Anti-pastor Field Negro's online pulpit
Talk about a loaded image. The Column One feature in yesterday's Los Angeles Times focuses on how the World Wide Web has raised up some new African-American voices, some new points of view on politics, culture and, of course, religion. But I got stuck on a dueling pair of images. Here's the key passage near the top of Richard Fausset's story about activist attorney Wayne Bennett of Philly:
When Bennett gets home and starts blogging, however, an alter ego emerges: The Field Negro. On his website called field-negro.blogspot.com, he lashes out at commentator Bill O'Reilly as an "ignorant racist self-delusional buffoon." President Bush is "the frat boy," and "the man 'who doesn't care about black people'" -- a nod to rapper Kanye West's comments of 2005. Black activists Jesse Jackson and Al Sharpton are "pimping the 'man' in the name of civil rights."
The blog, Bennett admits with a chuckle, is an expression of raw anger, and it has earned him a modest following: He says he gets about 1,200 hits per day, and this year, he won readers' choice for "Best Political/News Blog" in the Black Weblog Awards.
To white people, Bennett's musings are like kitchen-table talk from a kitchen they may otherwise never set foot in. To African Americans, he is part of a growing army of black Internet amateurs who have taken up the work once reserved for ministers and professional activists: the work of setting a black agenda, shaping black opinion and calling attention to the state of the nation's racial affairs.
There's no question that religion is part of the equation here, for Bennett and for his audience. More on that in a minute.
What troubled me was whether this one online blogger's reach and clout are important enough to merit such a sweeping statement -- that the Web is starting to replace the social role of the black church.
Think about that for a moment. How would a reporter gather enough facts and supporting testimony to prove that point? Do you think the Times story pulls that off? I mean, look at the stats for this man's blog. Is it that powerful? Don't get me wrong. This is an interesting and timely story. It can stand on its own. I'm asking if it is truly the national story that the editors seem to think it is. Have they made their case?
Which takes us back to Bennett himself and his personal story and, of course, it turns out that this is very personal.
His father was an influential Seventh-day Adventist preacher in Jamaica who was also closely aligned with the leftist government of the late Michael Manley. As an adult, Bennett strayed from the church; today, he considers himself an agnostic.
He is less than enthusiastic about some of the black spokesmen with church roots -- such as the Revs. Jackson and Sharpton -- and he thinks that the next black leaders might emerge on the Web.

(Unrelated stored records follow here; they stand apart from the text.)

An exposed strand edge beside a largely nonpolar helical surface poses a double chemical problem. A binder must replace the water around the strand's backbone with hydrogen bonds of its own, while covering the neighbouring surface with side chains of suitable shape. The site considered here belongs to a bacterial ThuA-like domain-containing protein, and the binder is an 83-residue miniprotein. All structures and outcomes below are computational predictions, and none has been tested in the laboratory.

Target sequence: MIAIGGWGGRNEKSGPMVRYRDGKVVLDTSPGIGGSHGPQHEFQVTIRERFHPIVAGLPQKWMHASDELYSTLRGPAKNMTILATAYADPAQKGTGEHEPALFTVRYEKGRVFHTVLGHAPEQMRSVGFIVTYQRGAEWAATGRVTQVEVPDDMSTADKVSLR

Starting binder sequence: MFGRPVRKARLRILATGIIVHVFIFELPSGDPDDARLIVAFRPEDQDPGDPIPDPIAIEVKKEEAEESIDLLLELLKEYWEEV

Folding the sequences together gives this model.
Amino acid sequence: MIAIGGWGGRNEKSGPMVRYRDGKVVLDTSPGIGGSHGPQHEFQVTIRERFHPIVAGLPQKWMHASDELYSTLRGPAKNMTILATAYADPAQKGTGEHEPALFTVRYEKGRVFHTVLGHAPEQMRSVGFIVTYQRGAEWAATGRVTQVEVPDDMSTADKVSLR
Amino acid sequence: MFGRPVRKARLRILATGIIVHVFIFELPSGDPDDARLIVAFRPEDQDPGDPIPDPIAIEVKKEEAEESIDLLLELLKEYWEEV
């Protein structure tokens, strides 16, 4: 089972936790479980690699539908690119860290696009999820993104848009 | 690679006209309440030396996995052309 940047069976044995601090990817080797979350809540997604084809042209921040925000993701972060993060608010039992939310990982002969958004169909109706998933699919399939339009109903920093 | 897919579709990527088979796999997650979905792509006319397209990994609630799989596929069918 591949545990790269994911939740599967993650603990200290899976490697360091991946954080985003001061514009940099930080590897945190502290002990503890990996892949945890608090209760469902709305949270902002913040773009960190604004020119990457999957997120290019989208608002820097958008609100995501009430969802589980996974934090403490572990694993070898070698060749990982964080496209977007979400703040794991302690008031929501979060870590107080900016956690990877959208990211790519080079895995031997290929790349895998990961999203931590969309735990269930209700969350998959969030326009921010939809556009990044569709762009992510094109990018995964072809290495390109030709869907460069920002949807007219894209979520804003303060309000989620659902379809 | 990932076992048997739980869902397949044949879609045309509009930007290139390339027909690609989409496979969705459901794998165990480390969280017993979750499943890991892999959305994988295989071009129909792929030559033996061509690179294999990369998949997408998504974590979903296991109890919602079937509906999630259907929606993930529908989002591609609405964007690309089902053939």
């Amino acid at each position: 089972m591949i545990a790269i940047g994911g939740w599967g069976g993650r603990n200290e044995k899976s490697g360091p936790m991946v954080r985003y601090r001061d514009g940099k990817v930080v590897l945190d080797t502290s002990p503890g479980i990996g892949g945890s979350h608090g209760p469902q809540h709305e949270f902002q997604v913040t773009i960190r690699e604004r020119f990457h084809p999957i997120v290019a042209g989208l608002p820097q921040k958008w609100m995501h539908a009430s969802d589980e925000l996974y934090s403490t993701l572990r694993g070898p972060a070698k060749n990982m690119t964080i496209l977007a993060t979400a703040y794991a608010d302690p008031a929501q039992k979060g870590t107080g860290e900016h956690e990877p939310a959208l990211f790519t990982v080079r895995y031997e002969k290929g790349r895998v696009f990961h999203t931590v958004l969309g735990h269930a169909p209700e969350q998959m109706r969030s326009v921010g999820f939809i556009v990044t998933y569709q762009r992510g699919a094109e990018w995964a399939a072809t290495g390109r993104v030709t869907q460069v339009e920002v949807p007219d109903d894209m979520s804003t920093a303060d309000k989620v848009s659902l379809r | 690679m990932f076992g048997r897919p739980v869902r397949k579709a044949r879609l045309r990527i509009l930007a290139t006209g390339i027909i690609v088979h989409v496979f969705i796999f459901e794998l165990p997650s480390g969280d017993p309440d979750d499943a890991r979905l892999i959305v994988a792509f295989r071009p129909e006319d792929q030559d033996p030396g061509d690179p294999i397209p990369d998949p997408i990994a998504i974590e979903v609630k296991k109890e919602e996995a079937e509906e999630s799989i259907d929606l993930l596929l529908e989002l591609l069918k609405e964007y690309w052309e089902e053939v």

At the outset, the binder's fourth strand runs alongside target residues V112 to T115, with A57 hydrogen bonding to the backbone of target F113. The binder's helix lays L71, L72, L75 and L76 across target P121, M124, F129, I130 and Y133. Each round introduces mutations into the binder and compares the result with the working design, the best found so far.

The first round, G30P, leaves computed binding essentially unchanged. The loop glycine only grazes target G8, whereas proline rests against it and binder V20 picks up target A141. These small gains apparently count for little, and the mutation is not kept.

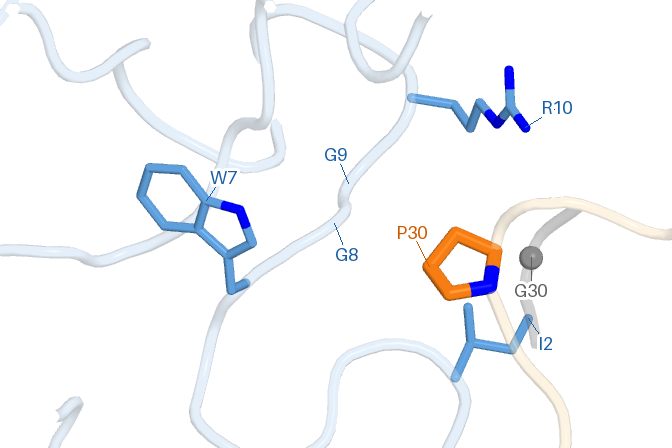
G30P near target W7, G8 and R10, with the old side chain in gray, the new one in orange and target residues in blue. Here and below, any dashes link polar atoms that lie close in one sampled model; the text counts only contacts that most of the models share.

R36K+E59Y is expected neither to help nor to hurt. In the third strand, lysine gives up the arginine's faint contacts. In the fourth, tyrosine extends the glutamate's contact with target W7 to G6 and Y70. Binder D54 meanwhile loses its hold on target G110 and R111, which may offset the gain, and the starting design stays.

"Traditionally, the church building or the church square was the only place we could organize," he says. "Now, to me, the church, or the physical space where we organize, is the Internet." If that is the case, Bennett began his career in punditry screaming from the back pews. In 2005, he says, he was commenting frequently on a blog written by La Shawn Barber, a black conservative evangelical. After he criticized certain black preachers for taking advantage of their flocks, Barber kicked Bennett off her site by blocking his IP address. (Barber, who runs one of the more popular right-wing black blogs, doesn't recall the episode, but doesn't doubt it happened.)
Interesting. I have one more question. If he is the "field negro," is the implication here that the black church is officially a "house negro" sanctuary? Is that sanctuary on the cultural left or the right, or does that matter?